ImageSono state fissate per l’anno 2011 le aliquote contributive che riguardano la categoria degli artigiani e dei commercianti. Con una circolare, la numero 34, viene confermata anche per quest’anno l’aliquota pari al 20% per tutti coloro i quali sono iscritti alla gestione separata INPS e che appartengono per l’appunto alla categoria professionale degli artigiani e dei commercianti.

Il reddito minimale fissato per questo anno di imposta è pari a E. 14.522, e invece il massimo, E. 71.737. I contribuenti che non superano il minimale di reddito devono pagare i contributi in 4 soluzioni nel corso dell’anno di imposta e il pagamento avviene ogni 3 mesi.
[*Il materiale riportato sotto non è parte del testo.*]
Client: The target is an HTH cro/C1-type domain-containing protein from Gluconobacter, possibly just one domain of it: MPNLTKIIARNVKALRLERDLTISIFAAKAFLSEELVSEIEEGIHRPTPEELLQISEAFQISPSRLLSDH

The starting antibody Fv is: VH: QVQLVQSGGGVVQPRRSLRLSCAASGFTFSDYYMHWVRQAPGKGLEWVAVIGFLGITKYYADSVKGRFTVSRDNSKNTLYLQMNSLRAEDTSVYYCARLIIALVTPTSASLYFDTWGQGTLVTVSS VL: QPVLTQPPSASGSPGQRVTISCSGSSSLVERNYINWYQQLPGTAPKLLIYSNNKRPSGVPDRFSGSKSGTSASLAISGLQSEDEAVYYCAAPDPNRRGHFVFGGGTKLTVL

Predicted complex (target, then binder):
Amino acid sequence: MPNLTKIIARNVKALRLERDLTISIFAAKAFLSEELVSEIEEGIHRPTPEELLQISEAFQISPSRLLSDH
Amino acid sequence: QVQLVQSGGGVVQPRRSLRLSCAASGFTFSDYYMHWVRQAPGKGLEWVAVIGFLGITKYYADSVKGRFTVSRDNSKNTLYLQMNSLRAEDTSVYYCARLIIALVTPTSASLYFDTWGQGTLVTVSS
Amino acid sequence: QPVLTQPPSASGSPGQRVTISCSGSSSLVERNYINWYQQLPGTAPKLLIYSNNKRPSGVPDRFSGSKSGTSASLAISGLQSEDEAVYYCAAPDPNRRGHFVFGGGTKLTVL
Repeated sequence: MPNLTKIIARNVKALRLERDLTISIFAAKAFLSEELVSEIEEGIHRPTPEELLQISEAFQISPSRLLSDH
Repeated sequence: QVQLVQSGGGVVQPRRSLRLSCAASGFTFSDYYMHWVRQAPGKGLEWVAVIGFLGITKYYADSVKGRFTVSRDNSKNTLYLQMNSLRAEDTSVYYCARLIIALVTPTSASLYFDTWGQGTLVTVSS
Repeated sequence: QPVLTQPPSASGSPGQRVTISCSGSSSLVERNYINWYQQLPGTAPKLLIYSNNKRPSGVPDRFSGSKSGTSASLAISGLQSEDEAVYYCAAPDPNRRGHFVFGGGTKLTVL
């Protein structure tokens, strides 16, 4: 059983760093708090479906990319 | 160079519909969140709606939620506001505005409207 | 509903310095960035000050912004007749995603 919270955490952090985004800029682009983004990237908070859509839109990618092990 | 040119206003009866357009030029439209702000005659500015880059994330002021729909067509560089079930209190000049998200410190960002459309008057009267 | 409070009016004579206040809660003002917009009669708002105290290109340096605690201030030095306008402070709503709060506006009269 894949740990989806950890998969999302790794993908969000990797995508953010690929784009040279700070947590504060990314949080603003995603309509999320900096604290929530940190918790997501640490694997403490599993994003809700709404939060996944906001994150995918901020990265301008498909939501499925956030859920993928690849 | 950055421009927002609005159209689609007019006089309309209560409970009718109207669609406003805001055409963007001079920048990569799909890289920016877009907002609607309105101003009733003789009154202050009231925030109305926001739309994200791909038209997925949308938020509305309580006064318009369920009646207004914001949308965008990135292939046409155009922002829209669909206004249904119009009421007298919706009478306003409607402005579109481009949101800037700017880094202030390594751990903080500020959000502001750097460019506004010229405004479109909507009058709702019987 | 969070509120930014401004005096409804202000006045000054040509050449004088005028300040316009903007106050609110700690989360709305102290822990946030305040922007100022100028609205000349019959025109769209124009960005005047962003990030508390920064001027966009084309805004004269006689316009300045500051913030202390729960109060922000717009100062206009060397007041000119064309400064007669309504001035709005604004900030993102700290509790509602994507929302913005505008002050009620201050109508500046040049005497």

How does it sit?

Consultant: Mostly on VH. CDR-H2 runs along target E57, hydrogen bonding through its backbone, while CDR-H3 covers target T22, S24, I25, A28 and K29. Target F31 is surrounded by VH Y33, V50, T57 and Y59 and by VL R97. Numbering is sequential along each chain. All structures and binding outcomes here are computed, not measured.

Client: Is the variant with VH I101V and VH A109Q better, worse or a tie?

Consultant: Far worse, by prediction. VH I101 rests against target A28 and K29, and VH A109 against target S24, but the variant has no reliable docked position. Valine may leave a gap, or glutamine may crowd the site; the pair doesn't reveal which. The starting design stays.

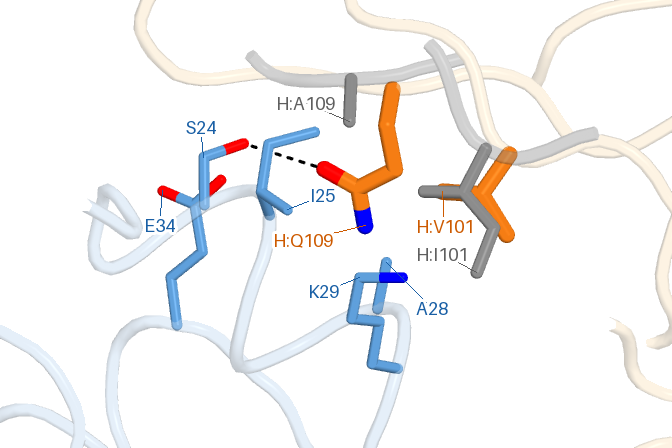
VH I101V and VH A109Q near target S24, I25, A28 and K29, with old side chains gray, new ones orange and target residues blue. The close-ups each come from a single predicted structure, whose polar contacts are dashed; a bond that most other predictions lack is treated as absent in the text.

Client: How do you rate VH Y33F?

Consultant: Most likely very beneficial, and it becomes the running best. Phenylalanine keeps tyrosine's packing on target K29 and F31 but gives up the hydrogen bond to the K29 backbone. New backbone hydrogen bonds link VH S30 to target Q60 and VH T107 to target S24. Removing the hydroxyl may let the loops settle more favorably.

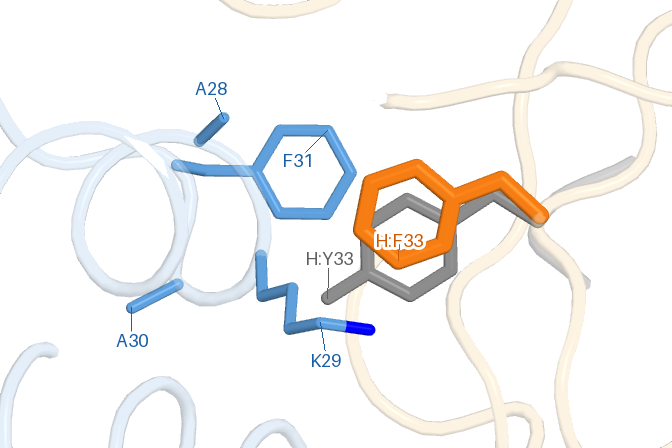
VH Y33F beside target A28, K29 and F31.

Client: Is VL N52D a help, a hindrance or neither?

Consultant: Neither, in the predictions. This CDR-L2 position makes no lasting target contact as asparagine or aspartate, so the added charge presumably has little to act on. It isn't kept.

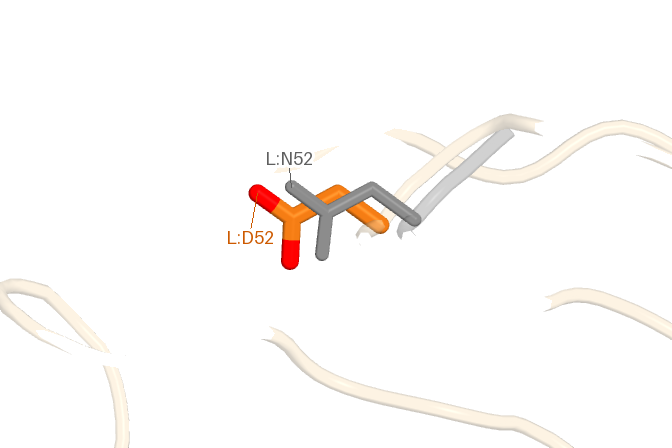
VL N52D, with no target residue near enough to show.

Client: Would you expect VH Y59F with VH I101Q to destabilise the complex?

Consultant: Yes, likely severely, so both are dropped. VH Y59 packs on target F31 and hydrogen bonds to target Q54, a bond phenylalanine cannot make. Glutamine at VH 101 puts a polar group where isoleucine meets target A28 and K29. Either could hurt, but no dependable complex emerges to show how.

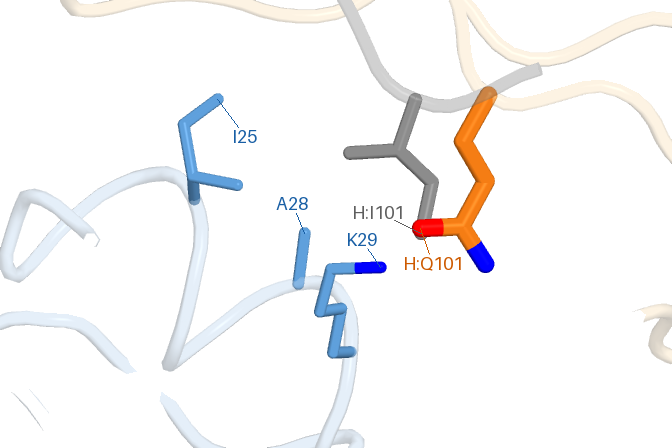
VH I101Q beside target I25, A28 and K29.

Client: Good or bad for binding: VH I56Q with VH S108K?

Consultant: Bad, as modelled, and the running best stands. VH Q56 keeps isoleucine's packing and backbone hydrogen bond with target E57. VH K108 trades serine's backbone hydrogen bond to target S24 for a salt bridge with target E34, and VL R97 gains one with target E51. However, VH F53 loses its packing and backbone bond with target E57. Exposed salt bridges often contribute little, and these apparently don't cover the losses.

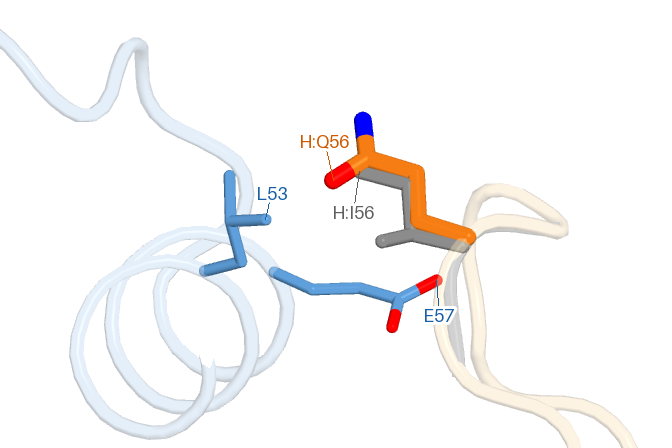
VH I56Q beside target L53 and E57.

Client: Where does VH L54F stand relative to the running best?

Se la soglia del minimale viene superata dovranno essere versati i contributi sulla parte che eccede il reddito al momento della dichiarazione dei redditi. Tutti i redditi di impresa verranno presi in considerazione per il calcolo dell’importo da pagare e che sono stati dichiarati nel dato periodo di imposta. Se i redditi di impresa sono maggiori di 43.042 e fino al massimale di reddito imponibile di 71.737 euro, l’aliquota è del 21% per gli artigiani e del 21,09% per i commercianti.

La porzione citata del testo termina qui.